▼▼▼
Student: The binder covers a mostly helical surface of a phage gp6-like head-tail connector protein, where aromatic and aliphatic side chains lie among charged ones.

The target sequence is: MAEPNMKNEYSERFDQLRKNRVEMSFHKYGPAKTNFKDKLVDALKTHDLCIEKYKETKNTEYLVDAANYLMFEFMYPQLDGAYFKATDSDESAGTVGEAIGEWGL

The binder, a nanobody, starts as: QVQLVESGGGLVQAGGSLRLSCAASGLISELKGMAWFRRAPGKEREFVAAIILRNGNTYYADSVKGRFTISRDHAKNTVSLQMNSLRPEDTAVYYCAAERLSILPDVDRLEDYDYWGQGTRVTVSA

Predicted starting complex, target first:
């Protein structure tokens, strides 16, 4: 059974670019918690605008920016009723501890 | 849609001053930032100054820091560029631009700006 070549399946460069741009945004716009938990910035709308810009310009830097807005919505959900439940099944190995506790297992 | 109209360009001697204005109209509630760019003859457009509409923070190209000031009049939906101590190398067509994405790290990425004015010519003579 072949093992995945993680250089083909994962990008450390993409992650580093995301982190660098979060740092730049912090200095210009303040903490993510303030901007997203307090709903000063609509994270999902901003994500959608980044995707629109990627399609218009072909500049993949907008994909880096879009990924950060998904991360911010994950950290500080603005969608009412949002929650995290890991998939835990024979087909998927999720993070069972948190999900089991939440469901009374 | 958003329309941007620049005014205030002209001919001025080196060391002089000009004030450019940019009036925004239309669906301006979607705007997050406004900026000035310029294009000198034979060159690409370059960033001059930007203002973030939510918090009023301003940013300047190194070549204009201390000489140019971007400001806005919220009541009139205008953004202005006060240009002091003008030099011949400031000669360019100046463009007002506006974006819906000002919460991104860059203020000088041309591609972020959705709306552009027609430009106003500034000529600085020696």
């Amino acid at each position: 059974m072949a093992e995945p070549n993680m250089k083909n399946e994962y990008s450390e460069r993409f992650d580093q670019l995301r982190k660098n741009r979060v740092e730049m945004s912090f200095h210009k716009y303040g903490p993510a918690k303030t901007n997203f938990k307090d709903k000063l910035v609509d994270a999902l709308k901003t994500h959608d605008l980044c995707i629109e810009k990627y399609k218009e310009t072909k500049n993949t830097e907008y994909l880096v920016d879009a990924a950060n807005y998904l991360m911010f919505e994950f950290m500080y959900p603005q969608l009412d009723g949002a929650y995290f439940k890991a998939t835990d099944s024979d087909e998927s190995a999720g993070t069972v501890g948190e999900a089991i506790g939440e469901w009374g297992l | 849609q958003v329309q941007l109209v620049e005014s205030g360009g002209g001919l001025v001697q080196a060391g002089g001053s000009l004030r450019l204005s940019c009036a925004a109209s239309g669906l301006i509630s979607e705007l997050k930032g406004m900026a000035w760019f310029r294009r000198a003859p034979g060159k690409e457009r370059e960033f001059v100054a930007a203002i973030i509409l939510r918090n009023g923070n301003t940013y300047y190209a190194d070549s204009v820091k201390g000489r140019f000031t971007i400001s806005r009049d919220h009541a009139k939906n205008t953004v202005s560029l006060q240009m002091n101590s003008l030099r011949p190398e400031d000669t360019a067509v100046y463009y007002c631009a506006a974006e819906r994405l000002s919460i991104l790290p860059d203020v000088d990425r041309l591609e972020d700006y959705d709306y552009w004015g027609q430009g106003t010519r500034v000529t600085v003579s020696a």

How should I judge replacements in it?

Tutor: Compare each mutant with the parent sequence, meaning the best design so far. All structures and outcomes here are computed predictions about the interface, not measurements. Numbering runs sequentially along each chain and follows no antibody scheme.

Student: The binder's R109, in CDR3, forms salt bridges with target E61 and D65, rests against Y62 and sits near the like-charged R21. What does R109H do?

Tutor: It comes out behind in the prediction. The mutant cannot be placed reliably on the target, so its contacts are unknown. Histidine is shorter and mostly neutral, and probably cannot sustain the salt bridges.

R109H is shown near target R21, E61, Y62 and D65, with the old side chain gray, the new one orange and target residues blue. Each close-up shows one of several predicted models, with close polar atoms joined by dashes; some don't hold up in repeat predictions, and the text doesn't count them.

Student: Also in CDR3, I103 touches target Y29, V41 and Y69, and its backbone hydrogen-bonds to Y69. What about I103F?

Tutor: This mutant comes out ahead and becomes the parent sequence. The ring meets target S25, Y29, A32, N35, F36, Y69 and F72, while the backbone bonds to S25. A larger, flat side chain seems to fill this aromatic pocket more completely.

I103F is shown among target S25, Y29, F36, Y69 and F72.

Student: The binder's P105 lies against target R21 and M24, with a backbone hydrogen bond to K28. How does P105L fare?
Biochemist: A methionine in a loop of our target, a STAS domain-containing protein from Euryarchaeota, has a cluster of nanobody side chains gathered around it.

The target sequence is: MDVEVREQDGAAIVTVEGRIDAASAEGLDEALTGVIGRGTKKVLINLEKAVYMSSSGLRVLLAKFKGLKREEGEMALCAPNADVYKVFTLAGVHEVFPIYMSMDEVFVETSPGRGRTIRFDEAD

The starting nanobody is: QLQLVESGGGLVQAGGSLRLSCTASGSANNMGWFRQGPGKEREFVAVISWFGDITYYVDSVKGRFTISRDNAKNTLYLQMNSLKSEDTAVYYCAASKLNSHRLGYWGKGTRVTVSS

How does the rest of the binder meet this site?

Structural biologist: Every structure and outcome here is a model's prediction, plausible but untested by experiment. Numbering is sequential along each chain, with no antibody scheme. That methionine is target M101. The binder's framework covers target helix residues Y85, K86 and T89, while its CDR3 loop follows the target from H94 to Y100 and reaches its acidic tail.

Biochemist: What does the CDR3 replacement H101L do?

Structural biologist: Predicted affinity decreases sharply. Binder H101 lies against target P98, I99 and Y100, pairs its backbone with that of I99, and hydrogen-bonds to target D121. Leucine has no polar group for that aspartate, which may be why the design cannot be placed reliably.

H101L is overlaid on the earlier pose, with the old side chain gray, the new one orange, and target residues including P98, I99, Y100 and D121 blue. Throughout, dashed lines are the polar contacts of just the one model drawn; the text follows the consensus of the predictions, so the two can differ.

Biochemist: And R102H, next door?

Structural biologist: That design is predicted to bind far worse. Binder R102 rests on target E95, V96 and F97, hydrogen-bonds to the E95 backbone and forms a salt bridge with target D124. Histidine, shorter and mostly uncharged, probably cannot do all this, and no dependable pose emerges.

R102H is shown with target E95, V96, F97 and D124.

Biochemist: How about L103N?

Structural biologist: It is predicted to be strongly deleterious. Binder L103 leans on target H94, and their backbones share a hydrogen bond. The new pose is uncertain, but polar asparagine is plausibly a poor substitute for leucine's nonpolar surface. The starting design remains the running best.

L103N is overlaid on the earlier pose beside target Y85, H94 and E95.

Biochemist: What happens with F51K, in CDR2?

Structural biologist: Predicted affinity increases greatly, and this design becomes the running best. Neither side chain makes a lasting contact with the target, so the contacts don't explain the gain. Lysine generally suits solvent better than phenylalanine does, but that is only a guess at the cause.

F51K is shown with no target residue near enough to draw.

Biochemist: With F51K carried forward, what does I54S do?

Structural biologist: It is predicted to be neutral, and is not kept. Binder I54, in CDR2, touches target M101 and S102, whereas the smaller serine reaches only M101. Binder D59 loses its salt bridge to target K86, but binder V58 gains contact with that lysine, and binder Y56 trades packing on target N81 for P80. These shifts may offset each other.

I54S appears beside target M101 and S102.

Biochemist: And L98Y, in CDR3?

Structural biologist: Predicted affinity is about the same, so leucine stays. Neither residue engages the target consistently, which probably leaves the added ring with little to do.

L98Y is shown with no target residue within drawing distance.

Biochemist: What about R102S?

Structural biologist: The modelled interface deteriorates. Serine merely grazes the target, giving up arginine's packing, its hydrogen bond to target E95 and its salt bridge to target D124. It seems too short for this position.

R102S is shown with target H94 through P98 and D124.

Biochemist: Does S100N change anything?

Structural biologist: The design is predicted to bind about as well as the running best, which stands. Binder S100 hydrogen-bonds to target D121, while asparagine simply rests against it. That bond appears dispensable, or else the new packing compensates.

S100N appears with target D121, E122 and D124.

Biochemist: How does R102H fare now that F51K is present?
▲▲▲
* Exercise objective:
Reproduce, exactly and without additions, the run of lines from the start of the listing above to the line bearing "The binder, a", inclusive.

* Reply to the task:
Student: The binder covers a mostly helical surface of a phage gp6-like head-tail connector protein, where aromatic and aliphatic side chains lie among charged ones.

The target sequence is: MAEPNMKNEYSERFDQLRKNRVEMSFHKYGPAKTNFKDKLVDALKTHDLCIEKYKETKNTEYLVDAANYLMFEFMYPQLDGAYFKATDSDESAGTVGEAIGEWGL

The binder, a nanobody, starts as: QVQLVESGGGLVQAGGSLRLSCAASGLISELKGMAWFRRAPGKEREFVAAIILRNGNTYYADSVKGRFTISRDHAKNTVSLQMNSLRPEDTAVYYCAAERLSILPDVDRLEDYDYWGQGTRVTVSA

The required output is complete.